Exercise requirements.
Whichever lines of the entries hold the word "discarded" should be identified and copied.

Segment Start: Exercise inputs

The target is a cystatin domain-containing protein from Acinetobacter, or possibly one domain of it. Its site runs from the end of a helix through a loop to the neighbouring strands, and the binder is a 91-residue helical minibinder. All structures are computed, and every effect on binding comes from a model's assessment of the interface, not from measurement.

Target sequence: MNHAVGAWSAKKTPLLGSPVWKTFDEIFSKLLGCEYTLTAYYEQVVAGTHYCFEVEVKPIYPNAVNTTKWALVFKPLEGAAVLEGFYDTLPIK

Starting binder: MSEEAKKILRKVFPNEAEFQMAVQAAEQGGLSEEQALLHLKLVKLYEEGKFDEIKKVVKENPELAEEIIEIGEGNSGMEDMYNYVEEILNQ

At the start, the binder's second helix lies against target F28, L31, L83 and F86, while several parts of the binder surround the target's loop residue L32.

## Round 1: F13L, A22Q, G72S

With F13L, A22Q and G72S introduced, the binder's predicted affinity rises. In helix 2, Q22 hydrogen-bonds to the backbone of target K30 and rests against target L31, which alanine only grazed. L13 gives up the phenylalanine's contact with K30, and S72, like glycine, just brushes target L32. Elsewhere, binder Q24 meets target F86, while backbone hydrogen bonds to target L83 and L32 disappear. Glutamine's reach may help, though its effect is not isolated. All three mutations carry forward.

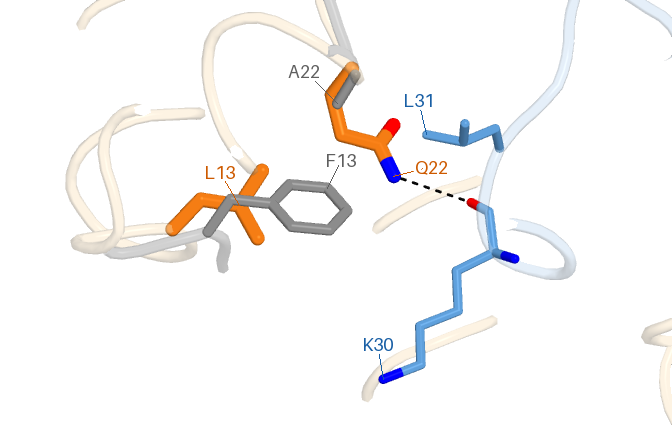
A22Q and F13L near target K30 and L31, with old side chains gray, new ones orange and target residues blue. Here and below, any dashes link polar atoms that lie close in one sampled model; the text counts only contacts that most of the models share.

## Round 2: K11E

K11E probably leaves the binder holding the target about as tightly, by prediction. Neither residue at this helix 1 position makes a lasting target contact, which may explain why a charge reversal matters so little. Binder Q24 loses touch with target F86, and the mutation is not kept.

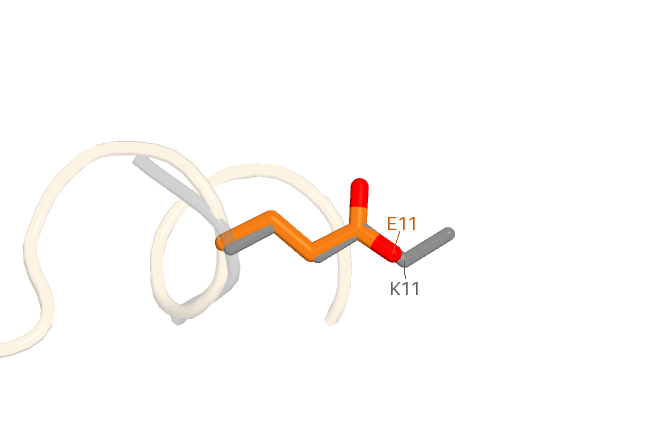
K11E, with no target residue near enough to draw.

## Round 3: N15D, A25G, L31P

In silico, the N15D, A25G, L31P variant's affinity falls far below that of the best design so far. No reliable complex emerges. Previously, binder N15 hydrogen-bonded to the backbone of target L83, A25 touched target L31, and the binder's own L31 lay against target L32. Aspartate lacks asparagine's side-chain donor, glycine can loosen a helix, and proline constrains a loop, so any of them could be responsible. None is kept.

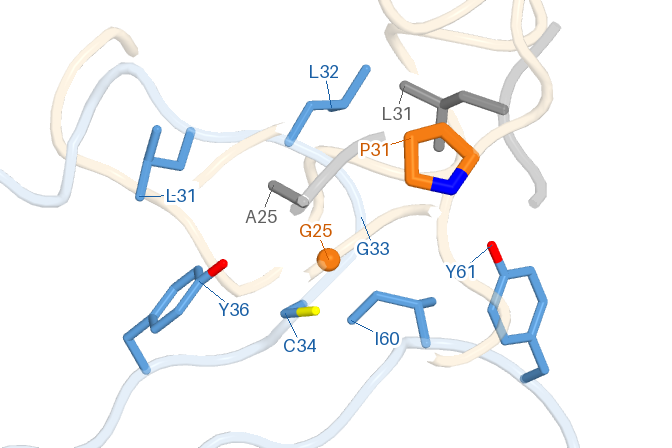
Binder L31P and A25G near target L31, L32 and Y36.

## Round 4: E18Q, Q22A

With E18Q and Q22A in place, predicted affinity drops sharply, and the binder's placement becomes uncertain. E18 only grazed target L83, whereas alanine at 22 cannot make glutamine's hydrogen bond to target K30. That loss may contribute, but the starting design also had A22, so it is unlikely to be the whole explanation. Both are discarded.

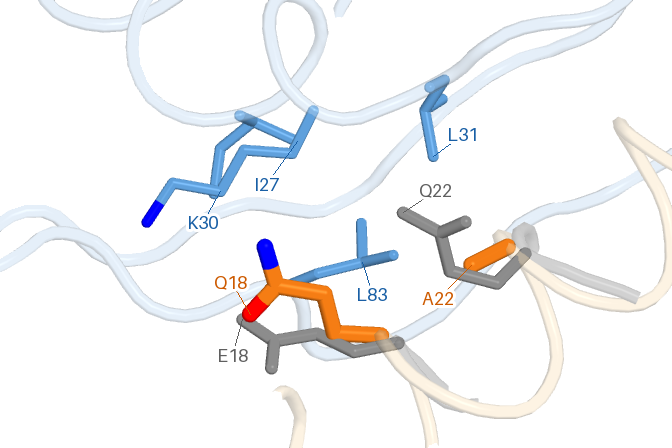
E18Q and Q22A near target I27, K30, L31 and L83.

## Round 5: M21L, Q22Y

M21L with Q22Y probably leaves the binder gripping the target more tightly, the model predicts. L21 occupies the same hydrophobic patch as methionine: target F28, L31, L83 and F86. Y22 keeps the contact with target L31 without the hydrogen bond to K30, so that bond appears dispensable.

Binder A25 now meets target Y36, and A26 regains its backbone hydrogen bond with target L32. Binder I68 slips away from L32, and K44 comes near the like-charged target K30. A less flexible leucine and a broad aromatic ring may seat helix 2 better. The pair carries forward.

Segment End: Exercise inputs
Segment Start: Exercise inputs

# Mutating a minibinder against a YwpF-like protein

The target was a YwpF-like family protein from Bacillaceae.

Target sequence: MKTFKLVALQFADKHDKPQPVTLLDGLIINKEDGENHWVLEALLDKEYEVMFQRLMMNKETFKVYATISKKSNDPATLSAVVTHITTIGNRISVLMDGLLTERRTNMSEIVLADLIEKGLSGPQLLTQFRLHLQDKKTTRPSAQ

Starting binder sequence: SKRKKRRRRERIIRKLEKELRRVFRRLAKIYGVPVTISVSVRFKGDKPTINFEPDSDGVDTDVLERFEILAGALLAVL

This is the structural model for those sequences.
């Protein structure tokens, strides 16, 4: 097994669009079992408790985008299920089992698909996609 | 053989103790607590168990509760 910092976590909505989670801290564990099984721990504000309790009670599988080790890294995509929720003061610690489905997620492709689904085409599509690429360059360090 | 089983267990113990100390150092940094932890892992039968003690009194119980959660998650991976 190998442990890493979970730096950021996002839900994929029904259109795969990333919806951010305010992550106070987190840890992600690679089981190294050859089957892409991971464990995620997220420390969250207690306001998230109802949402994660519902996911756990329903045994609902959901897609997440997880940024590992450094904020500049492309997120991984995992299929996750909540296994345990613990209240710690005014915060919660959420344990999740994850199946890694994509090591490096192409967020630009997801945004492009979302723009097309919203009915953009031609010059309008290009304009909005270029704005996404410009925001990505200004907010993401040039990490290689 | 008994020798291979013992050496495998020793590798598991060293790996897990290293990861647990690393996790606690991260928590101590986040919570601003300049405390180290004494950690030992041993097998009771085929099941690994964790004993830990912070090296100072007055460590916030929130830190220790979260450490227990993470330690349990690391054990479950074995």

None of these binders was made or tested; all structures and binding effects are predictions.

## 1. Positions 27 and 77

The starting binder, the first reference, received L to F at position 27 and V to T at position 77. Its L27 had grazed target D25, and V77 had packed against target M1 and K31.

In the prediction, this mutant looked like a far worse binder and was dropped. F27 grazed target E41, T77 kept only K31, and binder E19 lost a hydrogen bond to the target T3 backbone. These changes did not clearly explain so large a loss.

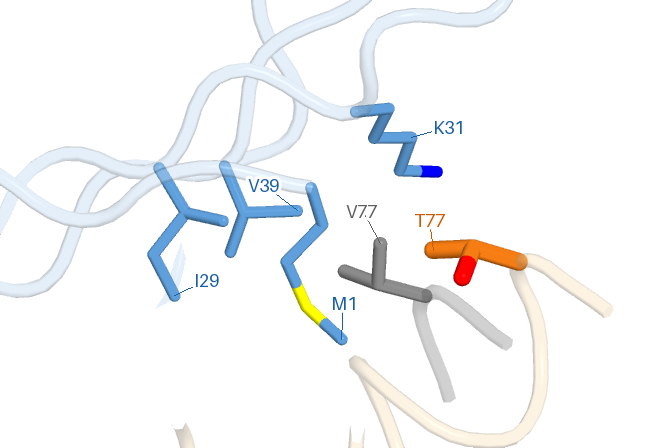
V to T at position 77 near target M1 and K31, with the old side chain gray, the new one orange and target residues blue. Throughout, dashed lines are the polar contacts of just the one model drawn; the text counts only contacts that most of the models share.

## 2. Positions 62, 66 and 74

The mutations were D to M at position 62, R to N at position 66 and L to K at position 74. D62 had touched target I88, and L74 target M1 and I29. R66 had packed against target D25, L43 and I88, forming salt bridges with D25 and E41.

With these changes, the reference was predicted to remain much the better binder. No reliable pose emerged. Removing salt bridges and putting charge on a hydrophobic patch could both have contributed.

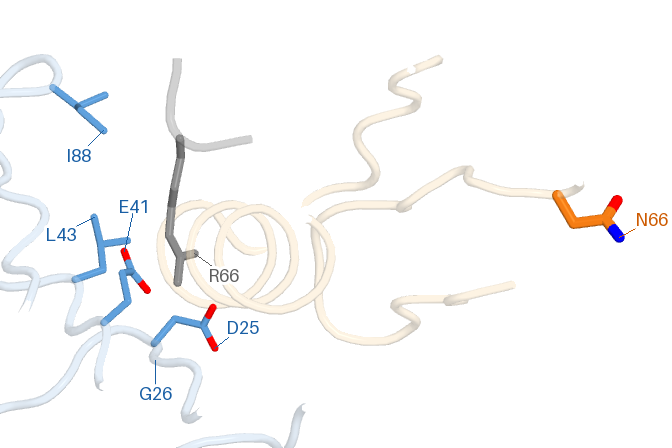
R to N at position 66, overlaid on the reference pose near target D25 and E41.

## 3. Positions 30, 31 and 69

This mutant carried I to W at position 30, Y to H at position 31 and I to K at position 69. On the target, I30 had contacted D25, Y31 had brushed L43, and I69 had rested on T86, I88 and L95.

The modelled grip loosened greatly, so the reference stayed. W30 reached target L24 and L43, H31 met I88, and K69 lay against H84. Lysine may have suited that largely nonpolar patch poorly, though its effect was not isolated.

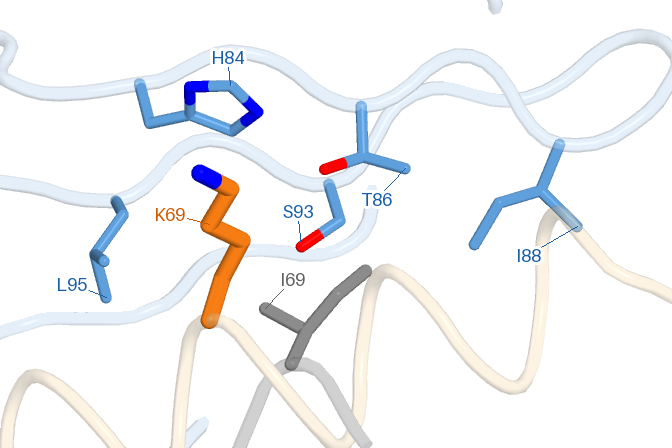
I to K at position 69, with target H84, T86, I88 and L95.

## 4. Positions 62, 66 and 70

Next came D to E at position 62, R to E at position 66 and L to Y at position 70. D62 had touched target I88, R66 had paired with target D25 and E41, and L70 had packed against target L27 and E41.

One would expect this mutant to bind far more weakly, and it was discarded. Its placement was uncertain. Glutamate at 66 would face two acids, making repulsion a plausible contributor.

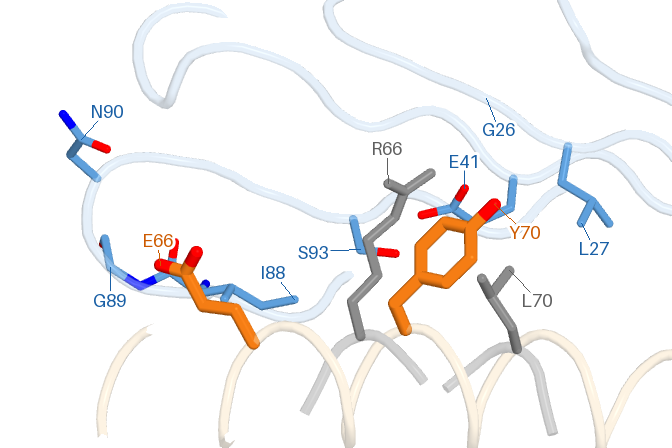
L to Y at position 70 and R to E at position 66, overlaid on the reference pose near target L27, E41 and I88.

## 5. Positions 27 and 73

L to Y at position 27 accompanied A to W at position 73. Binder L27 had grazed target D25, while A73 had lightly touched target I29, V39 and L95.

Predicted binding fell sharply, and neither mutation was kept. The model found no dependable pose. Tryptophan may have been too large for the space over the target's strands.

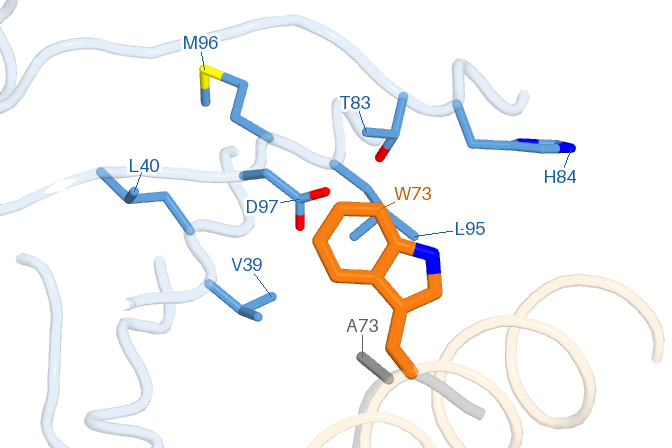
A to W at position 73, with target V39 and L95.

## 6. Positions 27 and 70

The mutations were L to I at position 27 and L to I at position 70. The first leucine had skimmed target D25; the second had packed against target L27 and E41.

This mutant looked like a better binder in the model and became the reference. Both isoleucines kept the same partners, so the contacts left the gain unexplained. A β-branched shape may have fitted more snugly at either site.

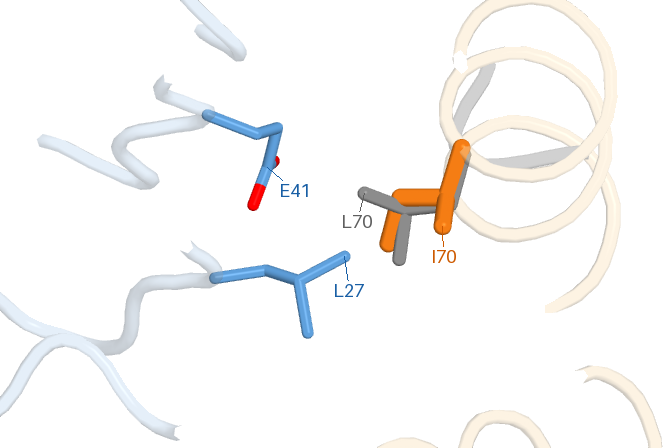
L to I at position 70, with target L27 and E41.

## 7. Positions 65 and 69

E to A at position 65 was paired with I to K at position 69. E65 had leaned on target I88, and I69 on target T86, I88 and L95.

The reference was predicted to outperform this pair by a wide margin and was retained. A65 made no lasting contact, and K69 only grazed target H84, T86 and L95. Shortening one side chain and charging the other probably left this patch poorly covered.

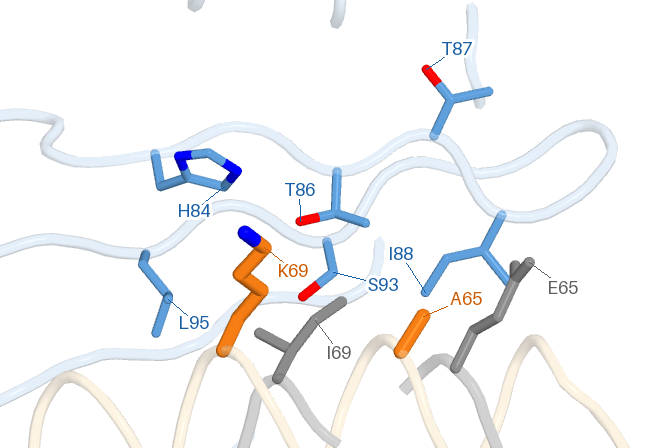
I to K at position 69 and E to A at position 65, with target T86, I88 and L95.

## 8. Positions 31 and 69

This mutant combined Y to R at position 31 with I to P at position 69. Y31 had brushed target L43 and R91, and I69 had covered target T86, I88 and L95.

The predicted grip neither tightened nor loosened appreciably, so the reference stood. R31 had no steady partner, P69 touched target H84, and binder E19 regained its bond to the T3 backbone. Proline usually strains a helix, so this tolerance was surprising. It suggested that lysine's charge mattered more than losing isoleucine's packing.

Segment End: Exercise inputs

Response below.
With E18Q and Q22A in place, predicted affinity drops sharply, and the binder's placement becomes uncertain. E18 only grazed target L83, whereas alanine at 22 cannot make glutamine's hydrogen bond to target K30. That loss may contribute, but the starting design also had A22, so it is unlikely to be the whole explanation. Both are discarded.
One would expect this mutant to bind far more weakly, and it was discarded. Its placement was uncertain. Glutamate at 66 would face two acids, making repulsion a plausible contributor.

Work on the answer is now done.